Her legs practically ran by themselves to her Mercedes. As she walked away, one by one she heard the multiple locks slip into place like they were bullets aimed at her chest. The sound made her jumpy, but she steeled herself. Her brother had locked himself and now the sunlight beamed over her head.

Inside her car, her fingers wrapped around the steering wheel and she held tight. Breathing was a challenge, but in the rearview mirror she glanced at her brother’s house surrounded by the weeping trees. Her heart was practically frozen, but she turned the key and listened for the sound of the engine that sparked her car to life. Her foot pressed the pedal harder than normal and she drove fast to get away.

On her way to work at Morgan Enterprises, she picked up the phone. She needed to talk to someone, but there was no one to confide in about her brother. She told the phone, “I can’t call Tess or any of my friends.”
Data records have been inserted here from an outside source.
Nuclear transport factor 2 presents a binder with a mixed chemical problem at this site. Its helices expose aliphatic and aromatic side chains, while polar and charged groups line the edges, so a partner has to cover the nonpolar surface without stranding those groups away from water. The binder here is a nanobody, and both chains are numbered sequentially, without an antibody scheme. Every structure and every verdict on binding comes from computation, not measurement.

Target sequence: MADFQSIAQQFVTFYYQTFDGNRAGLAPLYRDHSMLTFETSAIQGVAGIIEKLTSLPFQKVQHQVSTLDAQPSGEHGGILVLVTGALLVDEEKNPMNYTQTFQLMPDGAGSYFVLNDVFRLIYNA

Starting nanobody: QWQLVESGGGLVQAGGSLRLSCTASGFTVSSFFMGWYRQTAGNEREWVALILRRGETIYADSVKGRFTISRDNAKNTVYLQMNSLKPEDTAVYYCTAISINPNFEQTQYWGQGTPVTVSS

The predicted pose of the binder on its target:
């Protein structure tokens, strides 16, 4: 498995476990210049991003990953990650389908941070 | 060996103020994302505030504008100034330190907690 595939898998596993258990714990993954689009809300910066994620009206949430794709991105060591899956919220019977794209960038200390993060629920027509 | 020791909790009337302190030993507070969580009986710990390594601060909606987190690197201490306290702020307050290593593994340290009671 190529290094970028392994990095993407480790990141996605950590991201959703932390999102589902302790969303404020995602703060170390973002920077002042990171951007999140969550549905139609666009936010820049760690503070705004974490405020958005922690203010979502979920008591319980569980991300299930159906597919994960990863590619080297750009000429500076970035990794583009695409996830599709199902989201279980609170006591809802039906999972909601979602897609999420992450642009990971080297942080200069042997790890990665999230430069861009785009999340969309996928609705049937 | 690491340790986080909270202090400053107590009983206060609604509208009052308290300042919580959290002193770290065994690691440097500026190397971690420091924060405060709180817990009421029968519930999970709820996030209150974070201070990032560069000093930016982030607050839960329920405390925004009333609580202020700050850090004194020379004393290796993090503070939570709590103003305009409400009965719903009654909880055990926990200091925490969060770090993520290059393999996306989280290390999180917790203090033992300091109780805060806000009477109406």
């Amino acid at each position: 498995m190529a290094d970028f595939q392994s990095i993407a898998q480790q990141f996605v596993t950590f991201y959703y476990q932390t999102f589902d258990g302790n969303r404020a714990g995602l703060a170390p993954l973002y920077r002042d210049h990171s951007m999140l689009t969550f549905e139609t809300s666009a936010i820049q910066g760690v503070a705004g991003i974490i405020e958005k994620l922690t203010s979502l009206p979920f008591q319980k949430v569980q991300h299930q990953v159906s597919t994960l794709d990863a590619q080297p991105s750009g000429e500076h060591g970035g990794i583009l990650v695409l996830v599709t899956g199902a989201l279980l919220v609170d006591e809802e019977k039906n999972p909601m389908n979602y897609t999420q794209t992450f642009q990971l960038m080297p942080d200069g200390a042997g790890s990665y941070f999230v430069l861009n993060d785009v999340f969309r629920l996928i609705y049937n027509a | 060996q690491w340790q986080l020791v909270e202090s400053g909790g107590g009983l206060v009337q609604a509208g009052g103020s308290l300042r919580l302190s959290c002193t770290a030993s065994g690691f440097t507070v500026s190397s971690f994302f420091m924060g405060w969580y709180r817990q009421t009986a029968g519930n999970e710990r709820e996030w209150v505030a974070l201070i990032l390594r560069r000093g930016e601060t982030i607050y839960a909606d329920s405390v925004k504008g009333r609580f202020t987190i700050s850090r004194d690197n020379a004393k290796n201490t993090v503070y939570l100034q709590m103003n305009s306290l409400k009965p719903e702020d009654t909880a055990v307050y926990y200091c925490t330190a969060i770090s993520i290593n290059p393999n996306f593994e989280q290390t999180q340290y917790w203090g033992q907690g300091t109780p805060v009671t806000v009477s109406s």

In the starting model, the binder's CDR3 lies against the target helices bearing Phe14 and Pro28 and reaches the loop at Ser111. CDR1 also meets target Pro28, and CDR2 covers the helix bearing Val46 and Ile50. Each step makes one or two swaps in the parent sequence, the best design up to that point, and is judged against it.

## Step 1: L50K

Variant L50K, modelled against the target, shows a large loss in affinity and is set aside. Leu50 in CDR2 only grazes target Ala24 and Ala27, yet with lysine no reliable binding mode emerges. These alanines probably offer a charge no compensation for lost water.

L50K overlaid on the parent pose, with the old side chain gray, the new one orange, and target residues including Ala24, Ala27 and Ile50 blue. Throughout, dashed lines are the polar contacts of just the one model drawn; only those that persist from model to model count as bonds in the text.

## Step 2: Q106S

Then her phone said, “How may I help you?”

She laughed to herself and knew she looked foolish if anyone passed her, but she didn’t care. Se parked in her spot in the employee parking lot. She stared at the faceless phone and realized it was the artificial intelligence, so she asked, “Who is Gable Hawke?”

“Here is what I found about Gable Hawke.”
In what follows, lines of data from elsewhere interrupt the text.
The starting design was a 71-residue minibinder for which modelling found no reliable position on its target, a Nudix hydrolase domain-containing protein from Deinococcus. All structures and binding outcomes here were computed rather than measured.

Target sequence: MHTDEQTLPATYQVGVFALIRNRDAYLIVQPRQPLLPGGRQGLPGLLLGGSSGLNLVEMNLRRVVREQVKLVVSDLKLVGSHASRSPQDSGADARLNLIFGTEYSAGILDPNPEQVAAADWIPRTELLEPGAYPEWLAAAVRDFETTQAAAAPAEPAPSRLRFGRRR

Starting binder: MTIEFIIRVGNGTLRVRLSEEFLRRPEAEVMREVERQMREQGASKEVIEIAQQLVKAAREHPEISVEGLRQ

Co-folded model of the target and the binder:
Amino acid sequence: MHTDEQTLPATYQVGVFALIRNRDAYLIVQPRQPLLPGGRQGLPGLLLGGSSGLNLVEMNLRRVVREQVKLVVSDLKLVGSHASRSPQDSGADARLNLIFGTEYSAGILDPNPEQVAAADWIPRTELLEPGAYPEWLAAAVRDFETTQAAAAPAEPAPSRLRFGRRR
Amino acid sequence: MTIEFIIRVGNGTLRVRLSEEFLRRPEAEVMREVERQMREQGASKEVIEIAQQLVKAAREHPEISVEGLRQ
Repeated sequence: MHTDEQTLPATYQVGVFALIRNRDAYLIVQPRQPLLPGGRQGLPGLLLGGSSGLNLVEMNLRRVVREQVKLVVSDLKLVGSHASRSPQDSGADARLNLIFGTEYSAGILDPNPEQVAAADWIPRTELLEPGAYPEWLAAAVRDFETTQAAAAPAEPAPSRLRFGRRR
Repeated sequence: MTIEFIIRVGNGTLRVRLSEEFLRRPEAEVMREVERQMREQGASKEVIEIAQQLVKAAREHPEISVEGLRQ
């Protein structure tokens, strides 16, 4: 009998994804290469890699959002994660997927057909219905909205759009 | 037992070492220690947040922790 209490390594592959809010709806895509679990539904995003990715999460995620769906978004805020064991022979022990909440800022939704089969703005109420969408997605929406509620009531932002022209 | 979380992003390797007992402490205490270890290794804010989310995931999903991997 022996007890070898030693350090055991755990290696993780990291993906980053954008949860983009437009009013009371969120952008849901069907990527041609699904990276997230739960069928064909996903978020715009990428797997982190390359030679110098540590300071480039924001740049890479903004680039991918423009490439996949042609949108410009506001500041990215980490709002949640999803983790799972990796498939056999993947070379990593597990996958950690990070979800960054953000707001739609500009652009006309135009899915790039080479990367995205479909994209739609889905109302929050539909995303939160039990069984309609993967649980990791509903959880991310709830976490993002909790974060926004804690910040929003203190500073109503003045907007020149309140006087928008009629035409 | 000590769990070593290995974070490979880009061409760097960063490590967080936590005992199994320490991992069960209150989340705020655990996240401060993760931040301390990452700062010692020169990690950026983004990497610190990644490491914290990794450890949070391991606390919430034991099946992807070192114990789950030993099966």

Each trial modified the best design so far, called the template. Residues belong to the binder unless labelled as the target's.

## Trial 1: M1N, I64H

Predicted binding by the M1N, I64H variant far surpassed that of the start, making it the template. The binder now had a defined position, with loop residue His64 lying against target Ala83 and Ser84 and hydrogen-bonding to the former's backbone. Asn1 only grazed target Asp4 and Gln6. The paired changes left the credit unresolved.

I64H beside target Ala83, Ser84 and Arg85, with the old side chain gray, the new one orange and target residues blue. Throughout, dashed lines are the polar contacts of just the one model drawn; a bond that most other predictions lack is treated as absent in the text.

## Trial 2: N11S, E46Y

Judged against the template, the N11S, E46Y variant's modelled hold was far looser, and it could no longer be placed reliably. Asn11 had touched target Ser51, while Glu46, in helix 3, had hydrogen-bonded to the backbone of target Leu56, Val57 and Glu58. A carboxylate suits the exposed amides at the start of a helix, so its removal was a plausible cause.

Information about the CEO of a computer tech firm filled her phone. She glanced at her pocketbook to check on her brother’s confession letter. Her face felt cold, but she used her phone to research his parents’ recent attempted murder and how the police had no suspects.

If she went upstairs, she’d sit at her desk and stare at her pocketbook.

Tires squealed past her and adrenaline rushed through her body. She grabbed her bag and dug in for the folder while she tried to shift into her seat like it might mask her. She looked around the lot and saw no one, so she read.

These were the schematics of an attempted hit and she reread the details about how the parents of Gable Hawke were practically executed. This wasn’t an unknown assailant to her like the news report read. The boy who’d rescued frogs from the road after it rained so they wouldn’t get run over by cars? Had he been so screwed up by what he’d seen in the war to commit such an atrocity? This was her brother’s work. Why else would he have written such a letter and signed it? She swallowed.

If she didn’t turn this in, she was now an accessory. Her heart slammed in her chest. She’d not go to prison, not for something her brother might have done. Her mother’s words echoed in her brain to protect Maddox. In Florida, they had the death penalty. If she turned her brother in, she’d have to make a deal. She swallowed and tried to get a grip. She only had one hope and it was probably stupid. Her mind eased and started her car again until her courage grew and she told her phone. “I’ll need driving directions to the Hawke Inc.”